L'exposition du mois d'avril 2014

Fanny Dattée expose ses TENDRES RACINES Faka Mamy

Fanny Dattée, originaire de Madagascar, née et grandie en France, a toujours été interpellée par ses racines ancestrales.
Madagascar, l’île rouge, île lointaine qui devient un rêve à capturer, fil d’ariane qui pousse à explorer la face profonde de son être, lui fera quitter son pays natal et ses proches pour sauter les montagnes, traverser les océans et atteindre la grande île.
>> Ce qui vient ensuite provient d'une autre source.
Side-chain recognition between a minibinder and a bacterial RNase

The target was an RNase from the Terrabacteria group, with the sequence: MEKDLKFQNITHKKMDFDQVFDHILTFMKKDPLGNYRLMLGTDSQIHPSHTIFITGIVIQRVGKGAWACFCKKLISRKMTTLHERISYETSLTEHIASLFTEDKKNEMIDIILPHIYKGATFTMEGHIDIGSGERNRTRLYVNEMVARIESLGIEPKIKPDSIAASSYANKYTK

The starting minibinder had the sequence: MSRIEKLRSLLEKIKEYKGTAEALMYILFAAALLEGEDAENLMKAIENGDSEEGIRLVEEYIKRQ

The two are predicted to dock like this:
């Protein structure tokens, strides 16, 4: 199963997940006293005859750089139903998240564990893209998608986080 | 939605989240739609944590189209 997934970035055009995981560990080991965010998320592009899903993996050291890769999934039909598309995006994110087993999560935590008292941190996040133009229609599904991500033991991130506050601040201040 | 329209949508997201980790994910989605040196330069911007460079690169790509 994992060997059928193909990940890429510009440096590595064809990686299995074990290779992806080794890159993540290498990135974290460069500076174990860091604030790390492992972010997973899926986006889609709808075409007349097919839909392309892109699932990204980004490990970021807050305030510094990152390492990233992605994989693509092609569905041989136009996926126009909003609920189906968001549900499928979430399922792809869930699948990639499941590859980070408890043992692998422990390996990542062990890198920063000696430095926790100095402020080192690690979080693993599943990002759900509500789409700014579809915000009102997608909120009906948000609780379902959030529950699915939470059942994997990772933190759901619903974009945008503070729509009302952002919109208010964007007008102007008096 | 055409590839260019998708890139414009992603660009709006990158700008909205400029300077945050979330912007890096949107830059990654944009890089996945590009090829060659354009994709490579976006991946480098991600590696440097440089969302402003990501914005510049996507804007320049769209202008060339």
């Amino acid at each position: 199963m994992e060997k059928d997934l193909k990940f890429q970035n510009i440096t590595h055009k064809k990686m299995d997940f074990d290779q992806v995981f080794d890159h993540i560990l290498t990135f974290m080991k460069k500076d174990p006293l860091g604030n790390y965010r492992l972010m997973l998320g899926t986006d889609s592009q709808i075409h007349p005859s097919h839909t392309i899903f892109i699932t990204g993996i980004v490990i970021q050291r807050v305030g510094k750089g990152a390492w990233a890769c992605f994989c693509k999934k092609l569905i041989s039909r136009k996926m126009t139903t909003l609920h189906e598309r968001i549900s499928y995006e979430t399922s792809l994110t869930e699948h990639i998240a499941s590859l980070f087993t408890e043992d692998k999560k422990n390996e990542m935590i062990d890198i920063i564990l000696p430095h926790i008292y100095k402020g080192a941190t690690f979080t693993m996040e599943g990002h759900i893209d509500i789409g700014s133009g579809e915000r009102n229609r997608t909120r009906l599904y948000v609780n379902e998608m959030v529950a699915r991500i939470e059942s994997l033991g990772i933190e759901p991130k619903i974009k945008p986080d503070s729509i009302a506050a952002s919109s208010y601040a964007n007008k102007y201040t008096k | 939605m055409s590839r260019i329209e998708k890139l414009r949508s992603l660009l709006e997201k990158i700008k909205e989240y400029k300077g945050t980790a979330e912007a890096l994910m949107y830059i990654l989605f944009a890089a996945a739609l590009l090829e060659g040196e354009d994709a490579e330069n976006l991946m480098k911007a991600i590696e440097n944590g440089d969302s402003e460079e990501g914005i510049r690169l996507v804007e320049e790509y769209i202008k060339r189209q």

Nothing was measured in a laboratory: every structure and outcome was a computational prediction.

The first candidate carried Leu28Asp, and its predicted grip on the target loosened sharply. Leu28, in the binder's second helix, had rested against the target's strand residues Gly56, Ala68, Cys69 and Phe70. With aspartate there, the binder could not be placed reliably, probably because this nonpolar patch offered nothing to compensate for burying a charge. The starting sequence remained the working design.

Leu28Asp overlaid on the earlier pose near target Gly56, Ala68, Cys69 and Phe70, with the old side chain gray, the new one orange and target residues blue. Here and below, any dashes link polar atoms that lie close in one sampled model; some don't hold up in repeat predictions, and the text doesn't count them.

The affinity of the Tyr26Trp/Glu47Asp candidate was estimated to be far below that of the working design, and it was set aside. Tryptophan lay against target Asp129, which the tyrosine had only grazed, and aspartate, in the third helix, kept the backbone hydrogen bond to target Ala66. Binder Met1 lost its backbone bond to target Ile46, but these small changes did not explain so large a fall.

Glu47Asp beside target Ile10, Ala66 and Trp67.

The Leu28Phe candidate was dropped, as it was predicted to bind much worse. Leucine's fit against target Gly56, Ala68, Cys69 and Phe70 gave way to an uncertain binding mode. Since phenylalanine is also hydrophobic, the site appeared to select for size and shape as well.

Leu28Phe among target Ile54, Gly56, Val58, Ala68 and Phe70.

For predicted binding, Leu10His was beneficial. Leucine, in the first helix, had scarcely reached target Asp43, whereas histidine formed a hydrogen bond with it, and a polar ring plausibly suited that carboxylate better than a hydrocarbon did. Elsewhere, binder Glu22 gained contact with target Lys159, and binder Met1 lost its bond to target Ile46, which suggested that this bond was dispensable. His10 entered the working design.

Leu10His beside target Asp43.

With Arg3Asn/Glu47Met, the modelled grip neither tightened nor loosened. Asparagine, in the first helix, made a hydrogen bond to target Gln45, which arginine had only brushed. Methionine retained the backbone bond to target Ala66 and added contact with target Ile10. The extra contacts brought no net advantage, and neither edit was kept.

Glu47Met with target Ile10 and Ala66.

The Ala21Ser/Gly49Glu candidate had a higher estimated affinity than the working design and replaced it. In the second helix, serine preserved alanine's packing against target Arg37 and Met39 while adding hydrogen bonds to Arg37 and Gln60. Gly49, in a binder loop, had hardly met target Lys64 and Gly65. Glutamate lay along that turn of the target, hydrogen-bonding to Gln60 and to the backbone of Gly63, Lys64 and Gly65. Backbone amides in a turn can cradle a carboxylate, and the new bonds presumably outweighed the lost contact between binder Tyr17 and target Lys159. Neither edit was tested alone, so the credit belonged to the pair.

C’est en 2008 que ce rêve s’exauça, c’est l’exploration à la rencontre de sa famille, de son autre culture, de son autre pays, de son identité mais aussi le désir de léguer l’histoire, ses origines à ses enfants.
« Tendres racines » retrace alors le voyage initiatique effectué à la découverte de ce pays.
Cette exposition décrit la rencontre d’un pays, d’une région, de visages, de moeurs qu’elle ne connaissait jusqu’alors qu’à travers les dires, les livres, et les images.
C’est à travers des photos de scènes de vie quotidiennes, et de textes lyriques que l’auteure a essayé de retranscrire les émotions ressenties, la poésie de l’instant, instants simples et le désir de partager l’envie de voyager. Voyager au-delà de soi et au-delà des frontières, en somme une ode à la vie aussi fragile soit-elle, aussi pénible que belle.